** Task goal **
Down to the last line of the listing, starting at the one with "Expert: Downward, by", retype each line exactly. Do not copy the pictures.

** Data extracts **
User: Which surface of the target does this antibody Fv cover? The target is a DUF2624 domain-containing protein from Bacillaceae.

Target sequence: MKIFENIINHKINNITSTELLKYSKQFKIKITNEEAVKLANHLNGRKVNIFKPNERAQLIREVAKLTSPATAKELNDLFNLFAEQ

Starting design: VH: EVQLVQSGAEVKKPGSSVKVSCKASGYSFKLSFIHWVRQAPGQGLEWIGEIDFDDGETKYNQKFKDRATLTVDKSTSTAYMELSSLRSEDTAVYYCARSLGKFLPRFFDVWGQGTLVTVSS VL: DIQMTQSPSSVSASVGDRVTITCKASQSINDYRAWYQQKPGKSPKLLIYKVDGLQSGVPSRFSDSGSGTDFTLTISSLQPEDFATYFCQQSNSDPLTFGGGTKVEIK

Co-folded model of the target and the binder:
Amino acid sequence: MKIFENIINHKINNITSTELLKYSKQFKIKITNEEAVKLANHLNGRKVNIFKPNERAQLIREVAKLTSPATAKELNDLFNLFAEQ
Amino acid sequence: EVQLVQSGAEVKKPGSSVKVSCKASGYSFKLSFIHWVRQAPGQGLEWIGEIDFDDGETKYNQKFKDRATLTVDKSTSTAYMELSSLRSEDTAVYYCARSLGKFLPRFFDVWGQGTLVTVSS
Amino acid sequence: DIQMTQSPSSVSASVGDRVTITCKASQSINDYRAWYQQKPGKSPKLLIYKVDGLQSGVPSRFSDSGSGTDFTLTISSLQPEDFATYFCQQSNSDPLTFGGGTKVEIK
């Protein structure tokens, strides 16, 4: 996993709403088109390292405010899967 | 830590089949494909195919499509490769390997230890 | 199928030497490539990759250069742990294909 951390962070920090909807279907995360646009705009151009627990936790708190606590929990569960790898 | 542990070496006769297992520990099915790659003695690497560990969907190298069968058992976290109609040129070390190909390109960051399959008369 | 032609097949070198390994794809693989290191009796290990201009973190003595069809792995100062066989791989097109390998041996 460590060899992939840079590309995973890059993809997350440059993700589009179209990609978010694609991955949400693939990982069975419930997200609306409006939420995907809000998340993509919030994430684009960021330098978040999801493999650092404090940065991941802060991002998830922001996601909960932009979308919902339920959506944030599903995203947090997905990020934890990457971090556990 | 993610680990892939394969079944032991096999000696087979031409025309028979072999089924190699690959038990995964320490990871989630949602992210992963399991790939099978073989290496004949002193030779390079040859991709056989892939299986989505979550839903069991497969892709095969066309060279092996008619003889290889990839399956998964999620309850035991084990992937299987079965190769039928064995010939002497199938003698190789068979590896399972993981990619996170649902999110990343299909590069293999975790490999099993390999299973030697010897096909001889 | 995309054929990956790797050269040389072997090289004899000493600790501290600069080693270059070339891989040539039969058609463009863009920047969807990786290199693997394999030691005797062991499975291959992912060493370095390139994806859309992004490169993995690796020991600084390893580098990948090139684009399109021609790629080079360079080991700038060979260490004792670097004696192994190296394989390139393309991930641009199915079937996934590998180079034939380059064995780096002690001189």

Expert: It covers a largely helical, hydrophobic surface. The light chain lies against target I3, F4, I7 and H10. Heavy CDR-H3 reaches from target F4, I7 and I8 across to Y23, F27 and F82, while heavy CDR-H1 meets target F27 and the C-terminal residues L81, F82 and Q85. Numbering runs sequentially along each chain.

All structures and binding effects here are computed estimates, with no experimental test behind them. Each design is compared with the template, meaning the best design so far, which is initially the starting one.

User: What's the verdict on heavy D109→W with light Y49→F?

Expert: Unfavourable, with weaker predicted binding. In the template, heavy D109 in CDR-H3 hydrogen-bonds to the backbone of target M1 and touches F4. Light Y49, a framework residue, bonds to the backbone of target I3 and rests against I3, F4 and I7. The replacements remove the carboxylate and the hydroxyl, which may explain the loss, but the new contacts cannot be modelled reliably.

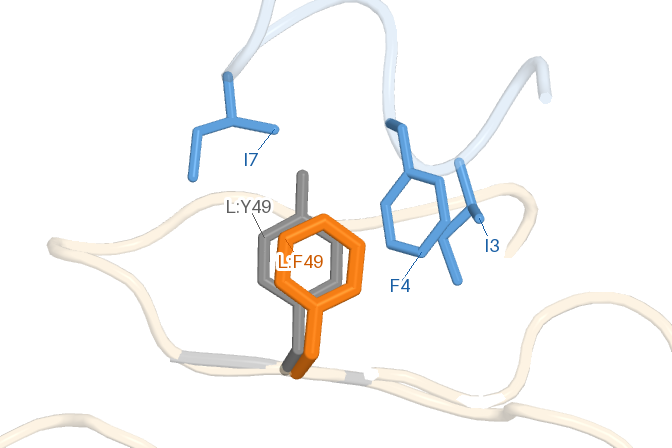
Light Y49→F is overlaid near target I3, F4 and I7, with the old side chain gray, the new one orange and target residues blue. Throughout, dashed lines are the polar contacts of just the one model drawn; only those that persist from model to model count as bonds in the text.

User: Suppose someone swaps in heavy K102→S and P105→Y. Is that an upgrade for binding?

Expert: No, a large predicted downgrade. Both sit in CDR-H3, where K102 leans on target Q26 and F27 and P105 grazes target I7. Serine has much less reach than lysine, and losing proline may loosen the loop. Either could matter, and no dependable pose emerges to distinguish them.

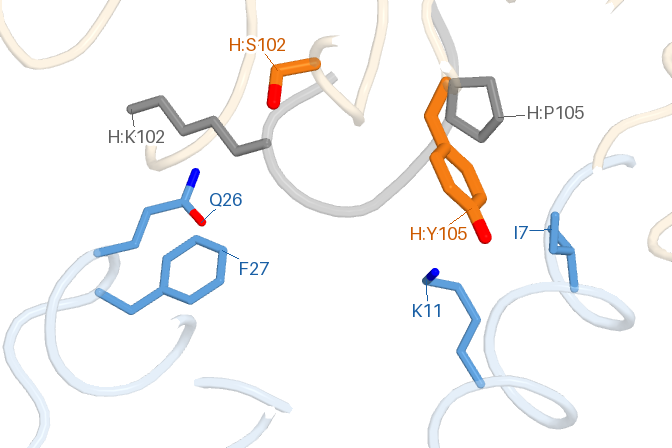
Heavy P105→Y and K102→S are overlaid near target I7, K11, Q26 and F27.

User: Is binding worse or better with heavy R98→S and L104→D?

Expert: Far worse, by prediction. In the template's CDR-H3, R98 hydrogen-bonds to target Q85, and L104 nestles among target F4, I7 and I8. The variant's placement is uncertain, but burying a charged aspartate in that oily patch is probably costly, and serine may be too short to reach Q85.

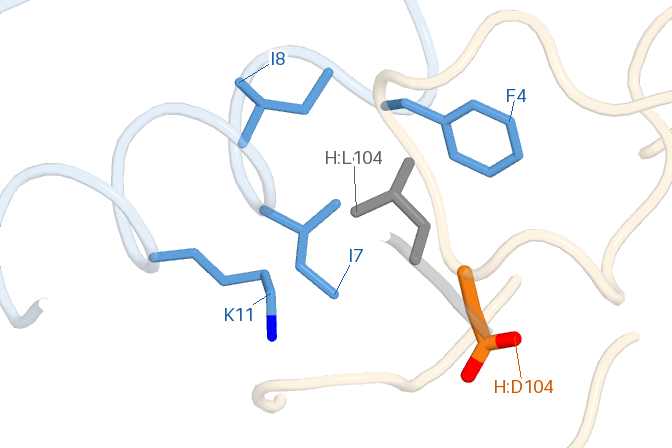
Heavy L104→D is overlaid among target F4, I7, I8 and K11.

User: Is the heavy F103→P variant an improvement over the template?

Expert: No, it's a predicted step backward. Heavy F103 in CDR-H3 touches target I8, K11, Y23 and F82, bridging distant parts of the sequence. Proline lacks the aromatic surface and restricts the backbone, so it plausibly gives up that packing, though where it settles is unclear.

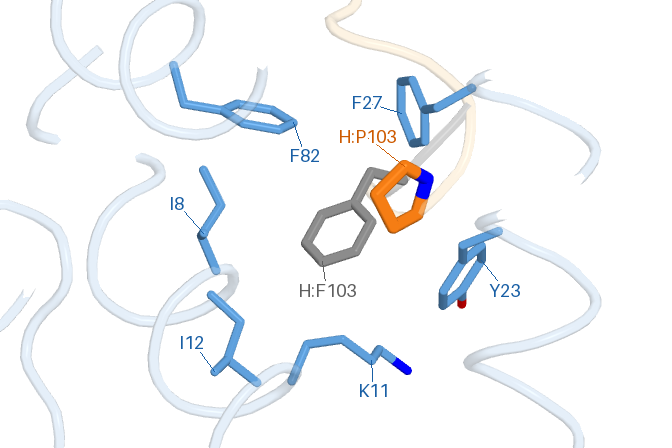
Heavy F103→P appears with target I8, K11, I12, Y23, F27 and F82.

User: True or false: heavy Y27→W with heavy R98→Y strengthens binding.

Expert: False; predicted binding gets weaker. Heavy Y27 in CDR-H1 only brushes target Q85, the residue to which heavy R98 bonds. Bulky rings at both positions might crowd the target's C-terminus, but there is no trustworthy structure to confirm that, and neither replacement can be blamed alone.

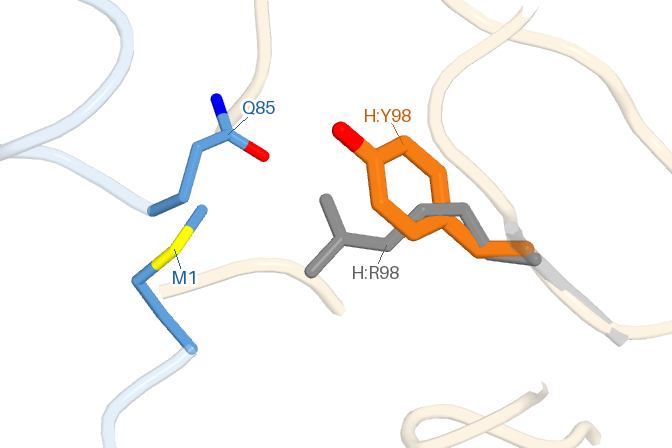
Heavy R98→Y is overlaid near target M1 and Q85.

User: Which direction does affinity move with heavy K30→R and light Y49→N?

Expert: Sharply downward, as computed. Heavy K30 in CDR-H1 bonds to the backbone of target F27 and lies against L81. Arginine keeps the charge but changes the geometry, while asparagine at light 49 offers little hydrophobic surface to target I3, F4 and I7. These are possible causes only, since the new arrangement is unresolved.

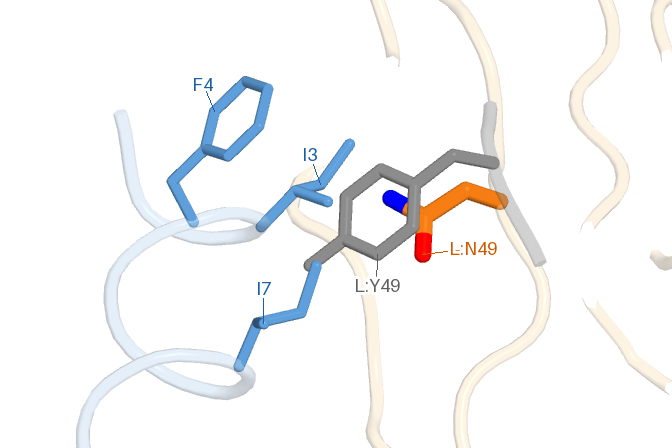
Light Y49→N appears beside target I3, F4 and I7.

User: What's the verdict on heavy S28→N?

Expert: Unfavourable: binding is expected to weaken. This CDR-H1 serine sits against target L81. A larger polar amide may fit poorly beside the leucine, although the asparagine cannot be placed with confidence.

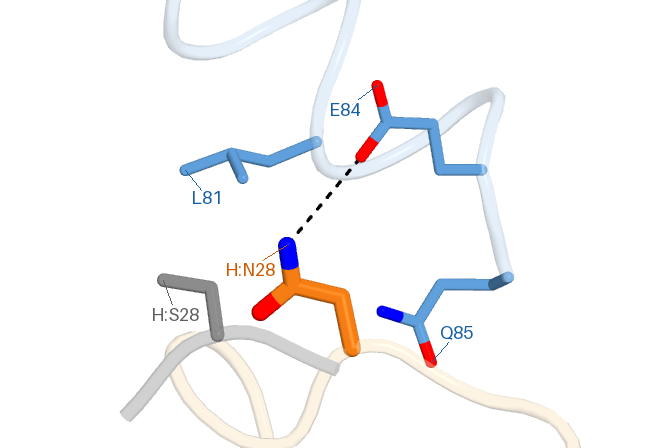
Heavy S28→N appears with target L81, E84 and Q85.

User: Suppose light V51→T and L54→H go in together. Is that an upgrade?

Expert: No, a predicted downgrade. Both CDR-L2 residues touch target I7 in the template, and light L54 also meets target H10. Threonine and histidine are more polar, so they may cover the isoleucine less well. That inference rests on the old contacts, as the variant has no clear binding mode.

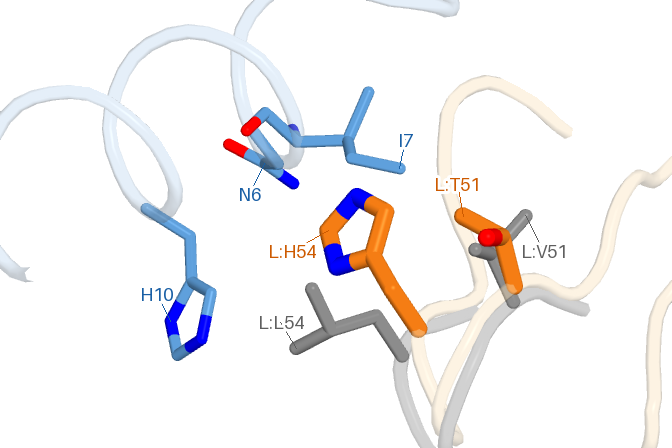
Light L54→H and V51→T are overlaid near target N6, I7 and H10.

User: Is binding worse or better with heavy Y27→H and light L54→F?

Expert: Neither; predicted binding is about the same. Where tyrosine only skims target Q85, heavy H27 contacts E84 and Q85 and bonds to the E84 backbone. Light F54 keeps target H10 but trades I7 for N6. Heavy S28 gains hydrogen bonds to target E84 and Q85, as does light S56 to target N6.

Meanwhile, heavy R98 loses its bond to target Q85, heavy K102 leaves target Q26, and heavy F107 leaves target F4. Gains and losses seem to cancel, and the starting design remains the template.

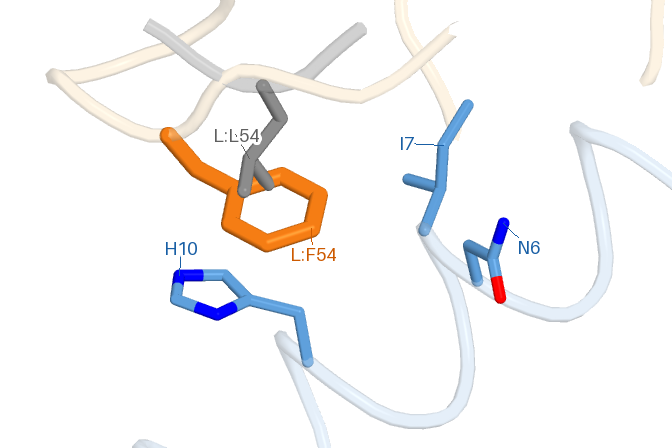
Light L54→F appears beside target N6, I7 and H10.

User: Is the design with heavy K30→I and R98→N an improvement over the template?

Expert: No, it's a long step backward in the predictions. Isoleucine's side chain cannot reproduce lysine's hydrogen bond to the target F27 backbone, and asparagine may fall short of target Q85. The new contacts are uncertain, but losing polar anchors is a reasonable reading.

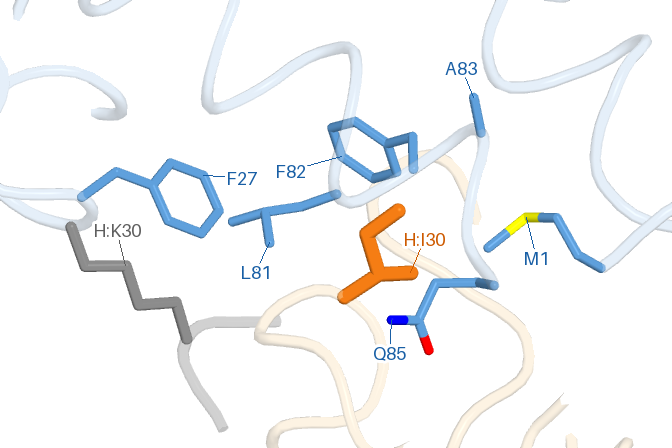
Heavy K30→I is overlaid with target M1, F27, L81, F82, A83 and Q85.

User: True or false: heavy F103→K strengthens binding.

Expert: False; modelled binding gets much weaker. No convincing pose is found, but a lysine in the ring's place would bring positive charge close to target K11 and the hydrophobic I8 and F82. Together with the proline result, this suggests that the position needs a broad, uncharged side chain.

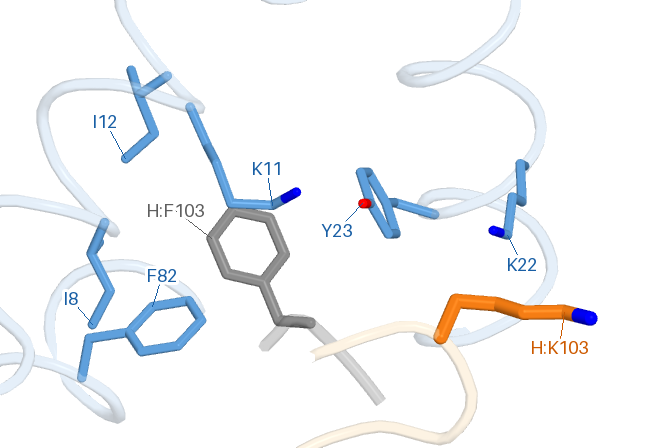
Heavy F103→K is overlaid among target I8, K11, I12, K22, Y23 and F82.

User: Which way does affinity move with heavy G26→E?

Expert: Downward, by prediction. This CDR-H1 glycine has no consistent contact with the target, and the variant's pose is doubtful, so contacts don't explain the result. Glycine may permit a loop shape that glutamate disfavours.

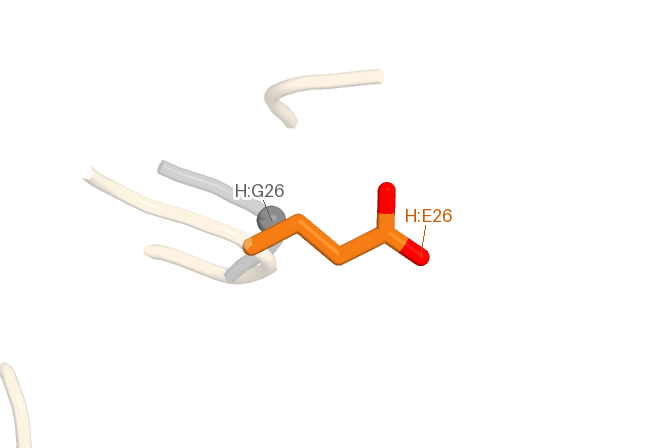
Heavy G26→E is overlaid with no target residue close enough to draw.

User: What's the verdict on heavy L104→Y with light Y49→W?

** Result for this exercise **
Expert: Downward, by prediction. This CDR-H1 glycine has no consistent contact with the target, and the variant's pose is doubtful, so contacts don't explain the result. Glycine may permit a loop shape that glutamate disfavours.

Heavy G26→E is overlaid with no target residue close enough to draw.

User: What's the verdict on heavy L104→Y with light Y49→W?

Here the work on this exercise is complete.